### WHAT THE EXERCISE ASKS:
From the first line to the last, print the records exactly.

### SUPPLIED MATERIAL:
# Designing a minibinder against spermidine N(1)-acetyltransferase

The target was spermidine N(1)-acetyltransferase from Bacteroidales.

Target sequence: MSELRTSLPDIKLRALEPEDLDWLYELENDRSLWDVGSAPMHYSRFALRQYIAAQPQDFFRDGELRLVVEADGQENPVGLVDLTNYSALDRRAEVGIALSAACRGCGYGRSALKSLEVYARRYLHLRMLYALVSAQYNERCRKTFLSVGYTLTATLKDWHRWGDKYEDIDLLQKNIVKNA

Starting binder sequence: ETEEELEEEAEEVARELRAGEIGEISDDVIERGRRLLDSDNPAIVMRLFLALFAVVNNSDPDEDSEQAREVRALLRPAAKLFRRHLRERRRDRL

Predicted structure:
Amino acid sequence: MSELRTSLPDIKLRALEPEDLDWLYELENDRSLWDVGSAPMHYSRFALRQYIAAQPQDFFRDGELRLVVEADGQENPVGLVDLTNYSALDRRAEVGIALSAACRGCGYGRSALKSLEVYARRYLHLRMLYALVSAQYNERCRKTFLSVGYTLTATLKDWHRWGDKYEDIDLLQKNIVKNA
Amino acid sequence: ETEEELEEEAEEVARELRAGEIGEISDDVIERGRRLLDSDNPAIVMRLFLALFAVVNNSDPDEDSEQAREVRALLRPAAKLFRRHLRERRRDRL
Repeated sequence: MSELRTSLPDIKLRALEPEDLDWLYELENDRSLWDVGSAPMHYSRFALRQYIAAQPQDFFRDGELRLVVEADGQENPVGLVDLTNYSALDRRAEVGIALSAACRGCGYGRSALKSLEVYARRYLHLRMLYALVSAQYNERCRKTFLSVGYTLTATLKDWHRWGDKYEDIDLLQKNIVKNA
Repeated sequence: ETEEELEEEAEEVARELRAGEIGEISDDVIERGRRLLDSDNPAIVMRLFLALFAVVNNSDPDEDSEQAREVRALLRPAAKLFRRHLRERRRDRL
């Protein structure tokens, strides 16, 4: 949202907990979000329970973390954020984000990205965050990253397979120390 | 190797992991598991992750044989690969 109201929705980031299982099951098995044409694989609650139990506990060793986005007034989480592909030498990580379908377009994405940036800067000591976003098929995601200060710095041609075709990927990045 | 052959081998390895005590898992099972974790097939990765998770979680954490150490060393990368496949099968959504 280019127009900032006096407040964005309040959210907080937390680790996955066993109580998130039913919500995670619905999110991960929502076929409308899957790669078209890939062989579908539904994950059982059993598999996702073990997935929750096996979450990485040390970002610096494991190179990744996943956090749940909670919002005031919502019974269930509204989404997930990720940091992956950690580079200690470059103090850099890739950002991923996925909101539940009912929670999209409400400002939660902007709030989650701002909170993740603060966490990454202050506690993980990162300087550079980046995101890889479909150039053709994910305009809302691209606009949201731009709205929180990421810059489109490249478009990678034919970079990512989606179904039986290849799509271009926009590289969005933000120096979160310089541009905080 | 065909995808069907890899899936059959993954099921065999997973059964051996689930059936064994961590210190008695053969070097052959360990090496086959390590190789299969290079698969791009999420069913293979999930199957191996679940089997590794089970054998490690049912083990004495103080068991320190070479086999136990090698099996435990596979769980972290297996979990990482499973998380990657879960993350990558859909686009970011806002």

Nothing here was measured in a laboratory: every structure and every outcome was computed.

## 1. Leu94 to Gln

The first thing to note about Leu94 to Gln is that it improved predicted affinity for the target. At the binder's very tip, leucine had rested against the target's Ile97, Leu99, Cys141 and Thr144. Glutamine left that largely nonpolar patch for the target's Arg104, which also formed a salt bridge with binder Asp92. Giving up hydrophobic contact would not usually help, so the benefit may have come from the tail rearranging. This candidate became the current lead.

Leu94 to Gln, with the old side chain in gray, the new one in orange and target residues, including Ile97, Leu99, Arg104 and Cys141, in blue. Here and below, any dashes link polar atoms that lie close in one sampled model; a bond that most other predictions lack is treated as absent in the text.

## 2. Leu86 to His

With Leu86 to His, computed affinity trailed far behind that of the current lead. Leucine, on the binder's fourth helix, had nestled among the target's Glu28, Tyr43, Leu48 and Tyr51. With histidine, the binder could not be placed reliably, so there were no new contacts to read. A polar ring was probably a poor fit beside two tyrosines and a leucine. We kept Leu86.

### RESPONSE TO THIS TASK:
# Designing a minibinder against spermidine N(1)-acetyltransferase

The target was spermidine N(1)-acetyltransferase from Bacteroidales.

Target sequence: MSELRTSLPDIKLRALEPEDLDWLYELENDRSLWDVGSAPMHYSRFALRQYIAAQPQDFFRDGELRLVVEADGQENPVGLVDLTNYSALDRRAEVGIALSAACRGCGYGRSALKSLEVYARRYLHLRMLYALVSAQYNERCRKTFLSVGYTLTATLKDWHRWGDKYEDIDLLQKNIVKNA

Starting binder sequence: ETEEELEEEAEEVARELRAGEIGEISDDVIERGRRLLDSDNPAIVMRLFLALFAVVNNSDPDEDSEQAREVRALLRPAAKLFRRHLRERRRDRL

Predicted structure:
Amino acid sequence: MSELRTSLPDIKLRALEPEDLDWLYELENDRSLWDVGSAPMHYSRFALRQYIAAQPQDFFRDGELRLVVEADGQENPVGLVDLTNYSALDRRAEVGIALSAACRGCGYGRSALKSLEVYARRYLHLRMLYALVSAQYNERCRKTFLSVGYTLTATLKDWHRWGDKYEDIDLLQKNIVKNA
Amino acid sequence: ETEEELEEEAEEVARELRAGEIGEISDDVIERGRRLLDSDNPAIVMRLFLALFAVVNNSDPDEDSEQAREVRALLRPAAKLFRRHLRERRRDRL
Repeated sequence: MSELRTSLPDIKLRALEPEDLDWLYELENDRSLWDVGSAPMHYSRFALRQYIAAQPQDFFRDGELRLVVEADGQENPVGLVDLTNYSALDRRAEVGIALSAACRGCGYGRSALKSLEVYARRYLHLRMLYALVSAQYNERCRKTFLSVGYTLTATLKDWHRWGDKYEDIDLLQKNIVKNA
Repeated sequence: ETEEELEEEAEEVARELRAGEIGEISDDVIERGRRLLDSDNPAIVMRLFLALFAVVNNSDPDEDSEQAREVRALLRPAAKLFRRHLRERRRDRL
């Protein structure tokens, strides 16, 4: 949202907990979000329970973390954020984000990205965050990253397979120390 | 190797992991598991992750044989690969 109201929705980031299982099951098995044409694989609650139990506990060793986005007034989480592909030498990580379908377009994405940036800067000591976003098929995601200060710095041609075709990927990045 | 052959081998390895005590898992099972974790097939990765998770979680954490150490060393990368496949099968959504 280019127009900032006096407040964005309040959210907080937390680790996955066993109580998130039913919500995670619905999110991960929502076929409308899957790669078209890939062989579908539904994950059982059993598999996702073990997935929750096996979450990485040390970002610096494991190179990744996943956090749940909670919002005031919502019974269930509204989404997930990720940091992956950690580079200690470059103090850099890739950002991923996925909101539940009912929670999209409400400002939660902007709030989650701002909170993740603060966490990454202050506690993980990162300087550079980046995101890889479909150039053709994910305009809302691209606009949201731009709205929180990421810059489109490249478009990678034919970079990512989606179904039986290849799509271009926009590289969005933000120096979160310089541009905080 | 065909995808069907890899899936059959993954099921065999997973059964051996689930059936064994961590210190008695053969070097052959360990090496086959390590190789299969290079698969791009999420069913293979999930199957191996679940089997590794089970054998490690049912083990004495103080068991320190070479086999136990090698099996435990596979769980972290297996979990990482499973998380990657879960993350990558859909686009970011806002």

Nothing here was measured in a laboratory: every structure and every outcome was computed.

## 1. Leu94 to Gln

The first thing to note about Leu94 to Gln is that it improved predicted affinity for the target. At the binder's very tip, leucine had rested against the target's Ile97, Leu99, Cys141 and Thr144. Glutamine left that largely nonpolar patch for the target's Arg104, which also formed a salt bridge with binder Asp92. Giving up hydrophobic contact would not usually help, so the benefit may have come from the tail rearranging. This candidate became the current lead.

Leu94 to Gln, with the old side chain in gray, the new one in orange and target residues, including Ile97, Leu99, Arg104 and Cys141, in blue. Here and below, any dashes link polar atoms that lie close in one sampled model; a bond that most other predictions lack is treated as absent in the text.

## 2. Leu86 to His

With Leu86 to His, computed affinity trailed far behind that of the current lead. Leucine, on the binder's fourth helix, had nestled among the target's Glu28, Tyr43, Leu48 and Tyr51. With histidine, the binder could not be placed reliably, so there were no new contacts to read. A polar ring was probably a poor fit beside two tyrosines and a leucine. We kept Leu86.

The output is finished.